Coty beat Wall Street estimates for second-quarter revenue on Wednesday, powered by higher pricing and strong demand for its high-end Burberry and Gucci fragrances and fresh launches of cosmetics in the US during the holiday season.

The company’s newer products such as Burberry Goddess and CoverGirl Clean Fresh Yummy Gloss helped pull in customers in the US compared to bigger rival Estée Lauder, which flagged feeble demand in the country and is doubling down on new launches and reinventing existing products.

In the Americas region, Coty’s net revenue rose 10 percent to $687.9 million, accounting for 40 percent of its total sales.

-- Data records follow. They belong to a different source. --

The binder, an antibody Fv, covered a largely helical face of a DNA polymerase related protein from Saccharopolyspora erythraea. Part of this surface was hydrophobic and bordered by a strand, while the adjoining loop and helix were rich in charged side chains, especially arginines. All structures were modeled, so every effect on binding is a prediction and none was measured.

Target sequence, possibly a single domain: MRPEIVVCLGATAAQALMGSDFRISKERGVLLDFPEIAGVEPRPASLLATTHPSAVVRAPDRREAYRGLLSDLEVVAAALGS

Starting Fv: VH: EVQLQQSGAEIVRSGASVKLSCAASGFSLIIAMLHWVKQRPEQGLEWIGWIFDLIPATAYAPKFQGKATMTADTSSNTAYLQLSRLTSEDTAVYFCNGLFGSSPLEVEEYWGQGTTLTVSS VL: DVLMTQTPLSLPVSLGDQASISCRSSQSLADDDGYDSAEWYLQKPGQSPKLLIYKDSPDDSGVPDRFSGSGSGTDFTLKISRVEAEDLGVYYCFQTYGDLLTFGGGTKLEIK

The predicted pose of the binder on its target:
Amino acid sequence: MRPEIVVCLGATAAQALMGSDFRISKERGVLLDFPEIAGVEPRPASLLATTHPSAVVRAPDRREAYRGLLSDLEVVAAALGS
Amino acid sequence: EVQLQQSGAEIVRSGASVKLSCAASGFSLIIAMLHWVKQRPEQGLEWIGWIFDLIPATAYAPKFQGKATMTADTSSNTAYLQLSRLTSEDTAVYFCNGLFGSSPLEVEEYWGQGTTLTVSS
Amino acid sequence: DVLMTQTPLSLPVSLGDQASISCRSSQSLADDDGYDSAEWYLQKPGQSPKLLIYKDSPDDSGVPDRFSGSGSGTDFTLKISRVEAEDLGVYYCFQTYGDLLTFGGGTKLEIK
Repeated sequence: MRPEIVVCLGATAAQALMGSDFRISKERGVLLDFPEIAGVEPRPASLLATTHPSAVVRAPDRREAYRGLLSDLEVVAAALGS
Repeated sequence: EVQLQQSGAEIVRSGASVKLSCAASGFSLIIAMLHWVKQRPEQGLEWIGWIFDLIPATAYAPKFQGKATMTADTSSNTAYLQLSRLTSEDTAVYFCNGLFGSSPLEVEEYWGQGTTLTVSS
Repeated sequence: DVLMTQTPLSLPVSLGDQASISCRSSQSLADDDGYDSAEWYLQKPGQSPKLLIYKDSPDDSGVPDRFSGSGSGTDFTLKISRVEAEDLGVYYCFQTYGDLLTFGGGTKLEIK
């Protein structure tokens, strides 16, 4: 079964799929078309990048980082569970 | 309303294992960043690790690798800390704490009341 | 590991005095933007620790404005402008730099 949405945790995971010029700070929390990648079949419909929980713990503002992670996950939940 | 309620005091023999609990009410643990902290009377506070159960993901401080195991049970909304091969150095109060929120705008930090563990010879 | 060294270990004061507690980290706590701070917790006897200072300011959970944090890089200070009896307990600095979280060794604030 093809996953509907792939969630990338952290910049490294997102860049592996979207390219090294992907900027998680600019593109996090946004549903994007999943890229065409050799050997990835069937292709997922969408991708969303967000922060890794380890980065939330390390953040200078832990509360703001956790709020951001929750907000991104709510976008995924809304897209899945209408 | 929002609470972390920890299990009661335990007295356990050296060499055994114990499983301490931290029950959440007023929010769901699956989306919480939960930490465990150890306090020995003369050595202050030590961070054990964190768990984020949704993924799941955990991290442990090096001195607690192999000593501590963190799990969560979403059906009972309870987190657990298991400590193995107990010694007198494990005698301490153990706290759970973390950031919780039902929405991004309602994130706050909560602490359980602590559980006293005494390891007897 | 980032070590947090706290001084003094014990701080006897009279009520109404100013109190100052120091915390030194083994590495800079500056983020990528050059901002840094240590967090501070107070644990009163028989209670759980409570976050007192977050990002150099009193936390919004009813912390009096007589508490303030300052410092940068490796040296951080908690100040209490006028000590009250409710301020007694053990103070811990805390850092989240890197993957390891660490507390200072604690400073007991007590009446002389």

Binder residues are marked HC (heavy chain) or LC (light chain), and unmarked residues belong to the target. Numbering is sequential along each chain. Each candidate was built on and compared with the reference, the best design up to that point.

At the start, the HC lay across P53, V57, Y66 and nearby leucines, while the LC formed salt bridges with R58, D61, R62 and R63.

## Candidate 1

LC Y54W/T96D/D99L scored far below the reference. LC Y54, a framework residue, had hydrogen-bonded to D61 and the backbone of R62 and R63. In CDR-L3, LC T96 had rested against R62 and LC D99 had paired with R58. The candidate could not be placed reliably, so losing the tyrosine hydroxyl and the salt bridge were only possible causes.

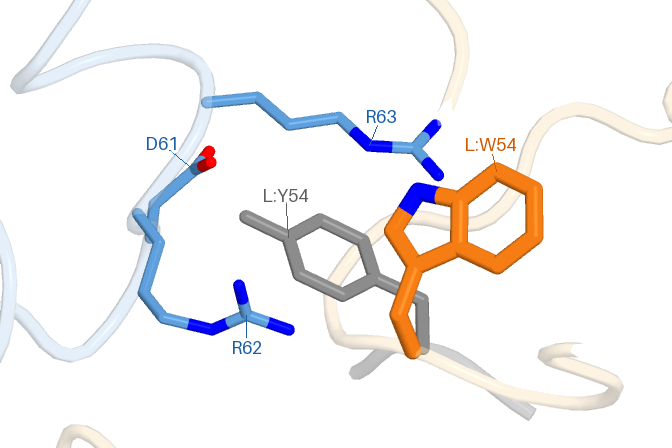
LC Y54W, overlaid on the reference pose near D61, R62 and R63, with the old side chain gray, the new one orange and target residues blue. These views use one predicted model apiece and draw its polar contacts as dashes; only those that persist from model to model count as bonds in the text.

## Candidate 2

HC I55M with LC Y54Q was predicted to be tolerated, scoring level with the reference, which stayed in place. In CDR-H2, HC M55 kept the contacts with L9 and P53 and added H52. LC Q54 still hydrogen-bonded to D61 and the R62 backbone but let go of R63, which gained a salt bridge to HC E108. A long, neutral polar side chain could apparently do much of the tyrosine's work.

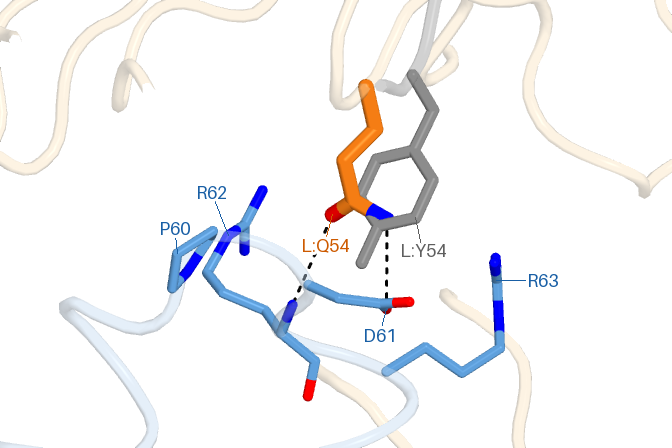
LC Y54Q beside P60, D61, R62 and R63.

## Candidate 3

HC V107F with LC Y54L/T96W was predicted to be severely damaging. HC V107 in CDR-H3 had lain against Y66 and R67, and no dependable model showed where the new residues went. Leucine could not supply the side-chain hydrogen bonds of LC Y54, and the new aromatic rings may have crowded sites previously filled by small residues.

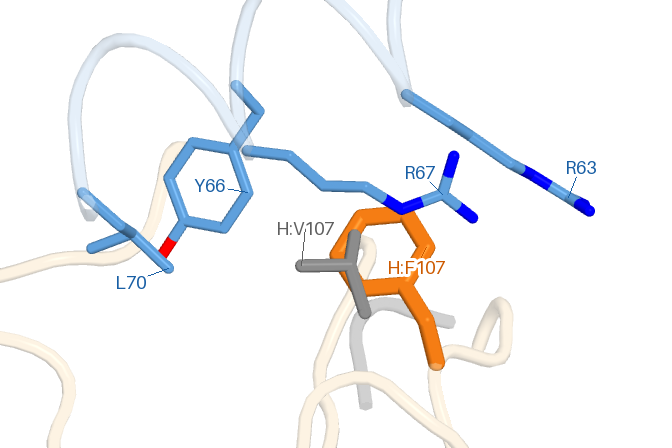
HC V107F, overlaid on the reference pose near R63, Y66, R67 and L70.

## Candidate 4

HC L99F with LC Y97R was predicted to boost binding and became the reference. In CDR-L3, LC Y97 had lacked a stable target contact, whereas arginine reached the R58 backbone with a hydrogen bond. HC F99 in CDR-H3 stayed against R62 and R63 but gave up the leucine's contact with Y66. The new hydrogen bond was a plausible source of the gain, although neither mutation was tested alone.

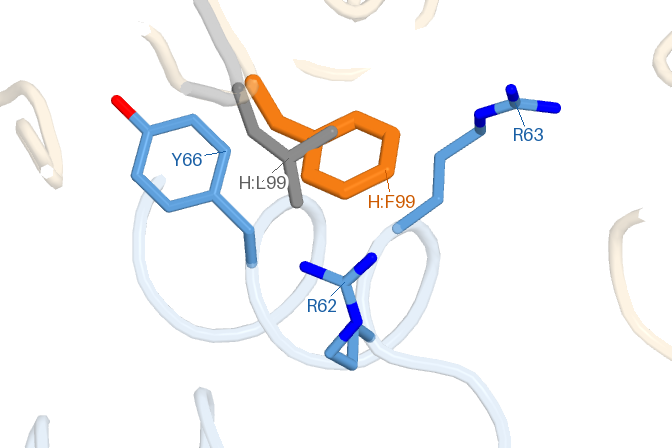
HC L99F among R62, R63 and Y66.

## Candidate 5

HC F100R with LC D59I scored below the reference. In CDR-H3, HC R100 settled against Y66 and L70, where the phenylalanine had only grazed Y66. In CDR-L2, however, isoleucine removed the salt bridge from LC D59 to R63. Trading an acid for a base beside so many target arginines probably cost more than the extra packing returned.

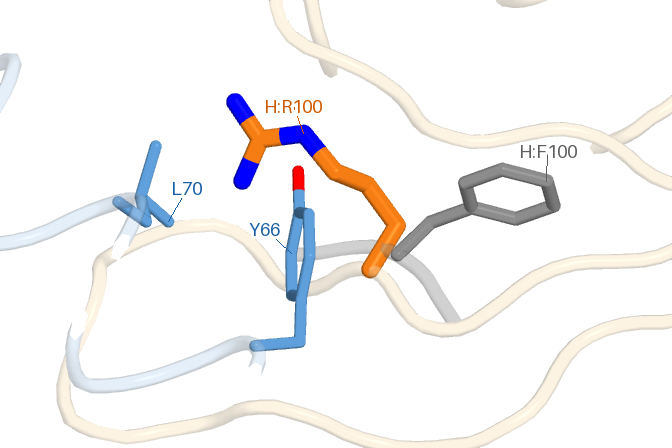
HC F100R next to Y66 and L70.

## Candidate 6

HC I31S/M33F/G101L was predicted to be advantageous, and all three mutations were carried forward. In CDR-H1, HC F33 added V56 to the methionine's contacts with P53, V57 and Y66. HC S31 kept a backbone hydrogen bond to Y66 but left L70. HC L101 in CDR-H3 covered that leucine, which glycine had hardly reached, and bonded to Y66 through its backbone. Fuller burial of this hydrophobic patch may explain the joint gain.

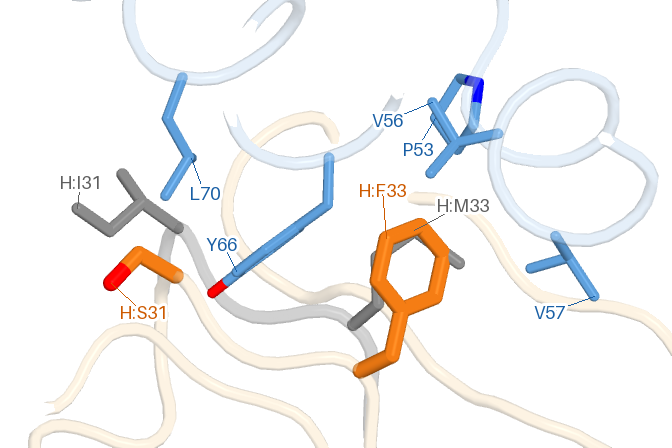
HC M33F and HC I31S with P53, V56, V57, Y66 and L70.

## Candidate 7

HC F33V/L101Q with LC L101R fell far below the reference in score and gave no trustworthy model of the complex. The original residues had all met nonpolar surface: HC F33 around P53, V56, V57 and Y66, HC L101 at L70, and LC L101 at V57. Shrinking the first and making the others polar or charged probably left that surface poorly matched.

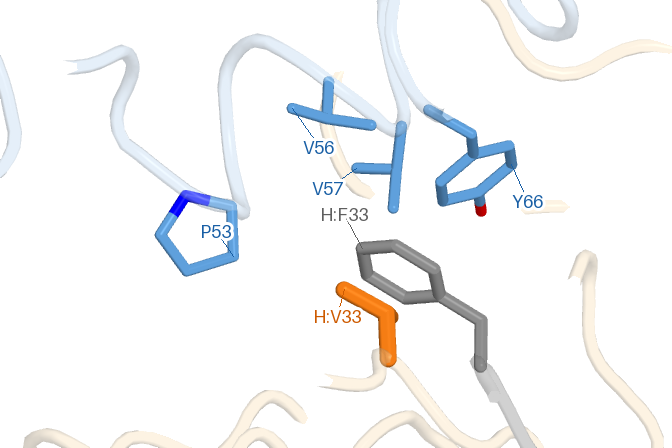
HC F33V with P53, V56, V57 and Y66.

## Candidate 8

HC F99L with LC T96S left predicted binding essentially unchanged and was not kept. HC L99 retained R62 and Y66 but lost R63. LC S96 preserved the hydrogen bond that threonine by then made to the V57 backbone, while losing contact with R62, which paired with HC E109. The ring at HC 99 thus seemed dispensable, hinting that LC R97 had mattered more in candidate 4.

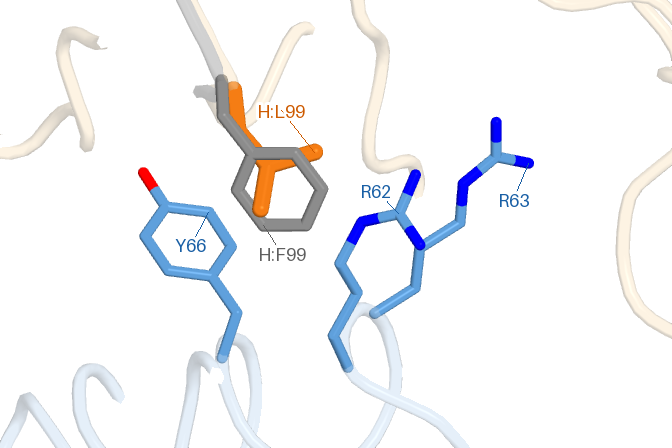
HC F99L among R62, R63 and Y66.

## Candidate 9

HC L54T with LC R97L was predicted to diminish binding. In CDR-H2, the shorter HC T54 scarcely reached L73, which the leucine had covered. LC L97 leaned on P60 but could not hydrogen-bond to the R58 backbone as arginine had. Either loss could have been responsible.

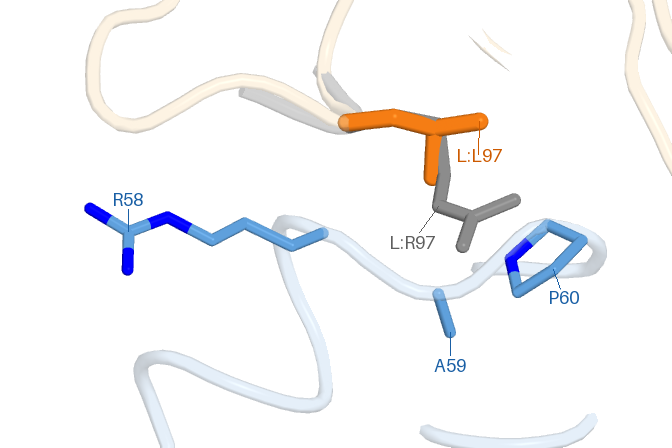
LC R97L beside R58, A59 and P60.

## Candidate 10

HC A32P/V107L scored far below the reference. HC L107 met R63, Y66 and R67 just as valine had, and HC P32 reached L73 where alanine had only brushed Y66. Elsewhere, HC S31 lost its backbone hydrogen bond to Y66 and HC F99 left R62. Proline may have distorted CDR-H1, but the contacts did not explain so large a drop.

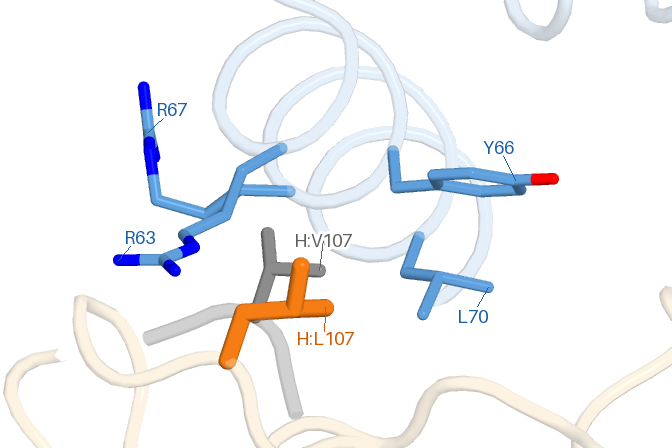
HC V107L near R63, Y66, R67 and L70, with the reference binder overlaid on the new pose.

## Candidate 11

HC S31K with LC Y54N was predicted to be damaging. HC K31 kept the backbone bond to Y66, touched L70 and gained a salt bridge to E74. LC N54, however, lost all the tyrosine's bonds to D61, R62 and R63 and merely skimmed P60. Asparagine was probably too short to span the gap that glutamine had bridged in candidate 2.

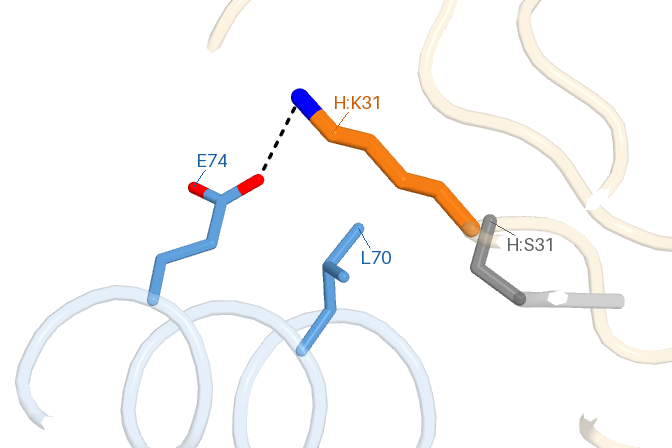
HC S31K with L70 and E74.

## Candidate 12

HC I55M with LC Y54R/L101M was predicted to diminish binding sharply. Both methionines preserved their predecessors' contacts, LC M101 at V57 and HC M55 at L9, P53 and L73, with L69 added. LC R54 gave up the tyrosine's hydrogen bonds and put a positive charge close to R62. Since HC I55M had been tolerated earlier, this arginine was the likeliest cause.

Coty invested in social media promotions and collaborated with influencers, which helped its prestige and consumer beauty divisions gain market share in the e-commerce segment.

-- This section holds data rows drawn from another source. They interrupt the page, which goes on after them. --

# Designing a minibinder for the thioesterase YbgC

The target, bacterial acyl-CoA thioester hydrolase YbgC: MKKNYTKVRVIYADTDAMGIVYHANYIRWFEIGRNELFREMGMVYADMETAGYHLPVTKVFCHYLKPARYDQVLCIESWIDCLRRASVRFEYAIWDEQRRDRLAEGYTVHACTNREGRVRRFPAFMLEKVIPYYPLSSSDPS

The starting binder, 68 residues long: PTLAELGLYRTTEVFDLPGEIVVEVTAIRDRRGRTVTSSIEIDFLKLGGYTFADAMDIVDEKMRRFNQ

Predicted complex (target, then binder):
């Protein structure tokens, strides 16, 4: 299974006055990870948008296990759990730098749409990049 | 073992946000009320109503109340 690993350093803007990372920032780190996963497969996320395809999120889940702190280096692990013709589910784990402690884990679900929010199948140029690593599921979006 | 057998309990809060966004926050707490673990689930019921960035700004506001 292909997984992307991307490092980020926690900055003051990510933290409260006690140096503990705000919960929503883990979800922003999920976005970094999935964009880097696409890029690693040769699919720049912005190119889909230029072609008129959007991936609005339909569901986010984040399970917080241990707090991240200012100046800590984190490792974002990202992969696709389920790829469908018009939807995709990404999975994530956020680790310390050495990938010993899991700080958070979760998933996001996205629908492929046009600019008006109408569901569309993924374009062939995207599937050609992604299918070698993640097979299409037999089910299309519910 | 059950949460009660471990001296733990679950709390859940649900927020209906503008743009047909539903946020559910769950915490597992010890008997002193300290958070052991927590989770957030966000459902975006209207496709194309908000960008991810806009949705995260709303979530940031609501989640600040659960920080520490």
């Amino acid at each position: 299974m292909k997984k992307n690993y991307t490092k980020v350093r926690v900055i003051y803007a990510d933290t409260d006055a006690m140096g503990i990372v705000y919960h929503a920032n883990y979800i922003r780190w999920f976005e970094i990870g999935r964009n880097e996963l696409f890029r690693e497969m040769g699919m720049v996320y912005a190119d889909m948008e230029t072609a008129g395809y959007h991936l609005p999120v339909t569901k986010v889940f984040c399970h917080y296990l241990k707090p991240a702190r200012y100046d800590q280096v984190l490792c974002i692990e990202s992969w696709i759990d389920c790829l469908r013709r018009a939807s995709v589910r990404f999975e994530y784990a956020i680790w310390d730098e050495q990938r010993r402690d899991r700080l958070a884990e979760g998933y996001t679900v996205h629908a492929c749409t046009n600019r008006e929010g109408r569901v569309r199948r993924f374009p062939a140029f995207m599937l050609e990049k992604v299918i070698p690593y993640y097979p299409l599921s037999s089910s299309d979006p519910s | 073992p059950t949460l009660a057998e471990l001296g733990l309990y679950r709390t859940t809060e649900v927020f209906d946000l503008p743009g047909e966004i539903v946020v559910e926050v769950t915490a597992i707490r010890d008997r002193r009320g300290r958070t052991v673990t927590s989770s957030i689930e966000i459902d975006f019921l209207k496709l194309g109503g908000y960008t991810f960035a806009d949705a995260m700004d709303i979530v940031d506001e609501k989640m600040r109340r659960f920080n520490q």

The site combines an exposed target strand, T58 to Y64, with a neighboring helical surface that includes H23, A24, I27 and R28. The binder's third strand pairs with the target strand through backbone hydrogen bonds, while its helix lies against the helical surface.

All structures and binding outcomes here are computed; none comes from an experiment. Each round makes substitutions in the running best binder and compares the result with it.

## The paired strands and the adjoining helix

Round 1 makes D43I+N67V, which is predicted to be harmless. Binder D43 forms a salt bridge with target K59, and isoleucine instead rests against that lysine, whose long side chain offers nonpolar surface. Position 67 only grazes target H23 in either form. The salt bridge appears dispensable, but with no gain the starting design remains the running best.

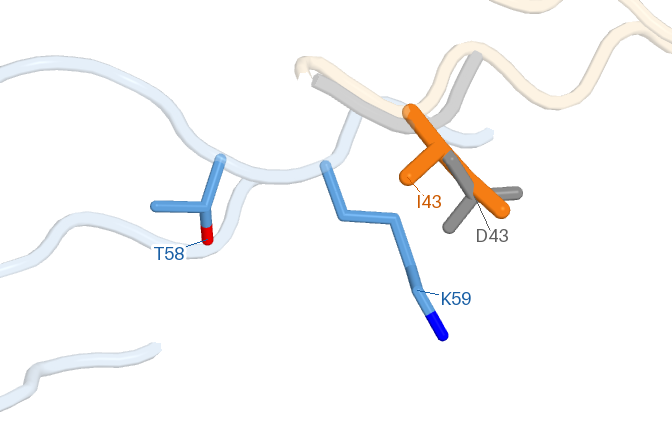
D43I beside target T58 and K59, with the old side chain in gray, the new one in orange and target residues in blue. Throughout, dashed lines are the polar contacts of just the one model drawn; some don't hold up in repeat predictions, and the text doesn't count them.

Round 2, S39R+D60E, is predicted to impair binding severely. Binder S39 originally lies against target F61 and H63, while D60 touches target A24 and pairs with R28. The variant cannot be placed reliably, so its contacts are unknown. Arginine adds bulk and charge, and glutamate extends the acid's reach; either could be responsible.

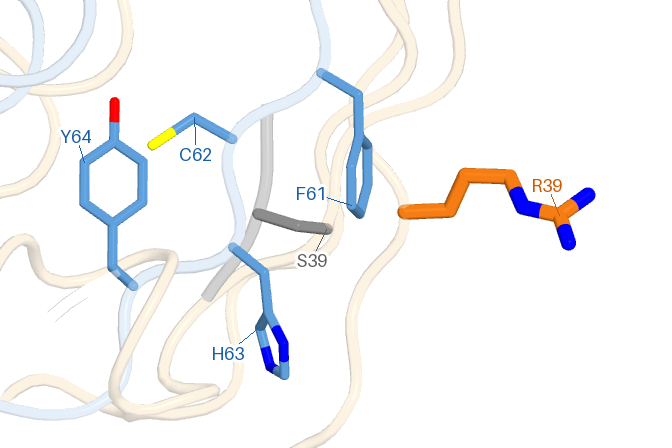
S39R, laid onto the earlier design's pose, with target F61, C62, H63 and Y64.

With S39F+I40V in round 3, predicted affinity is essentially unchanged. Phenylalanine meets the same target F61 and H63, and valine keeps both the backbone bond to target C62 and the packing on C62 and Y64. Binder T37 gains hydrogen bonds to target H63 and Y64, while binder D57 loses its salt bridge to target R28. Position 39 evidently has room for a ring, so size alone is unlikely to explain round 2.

The CoverGirl parent’s little exposure to the China market also shielded it from the economic uncertainties in the country that hit demand for other luxury companies such as Estée.

“China remains a fantastic opportunity … and there is premiumisation and this is where Coty is very well positioned. So, we are growing much faster than the market in the second quarter … and are gaining shares in prestige fragrances,” CFO Laurent Mercier said.

Coty’s prestige revenue in mainland China grew in double-digit percentage. Its total net revenue for the second quarter rose 13 percent to $1.73 billion, beating LSEG estimates of $1.68 billion.

But net income fell 24 percent to $177.6 million in the quarter, mainly due to higher costs of production. Adjusted gross margin decreased by 40 basis points to 65.1 percent, largely because of obsolete inventory.

Coty posted adjusted earnings per share of 25 cents, including a non-operating EPS benefit of 6 cents from mark-to-market on the equity swap due to stock price increase. Analysts on average expected 20 cents.

The company maintained annual core sales growth projection of 9 percent to 11 percent and its adjusted per-share profit forecast of 44 cents to 47 cents.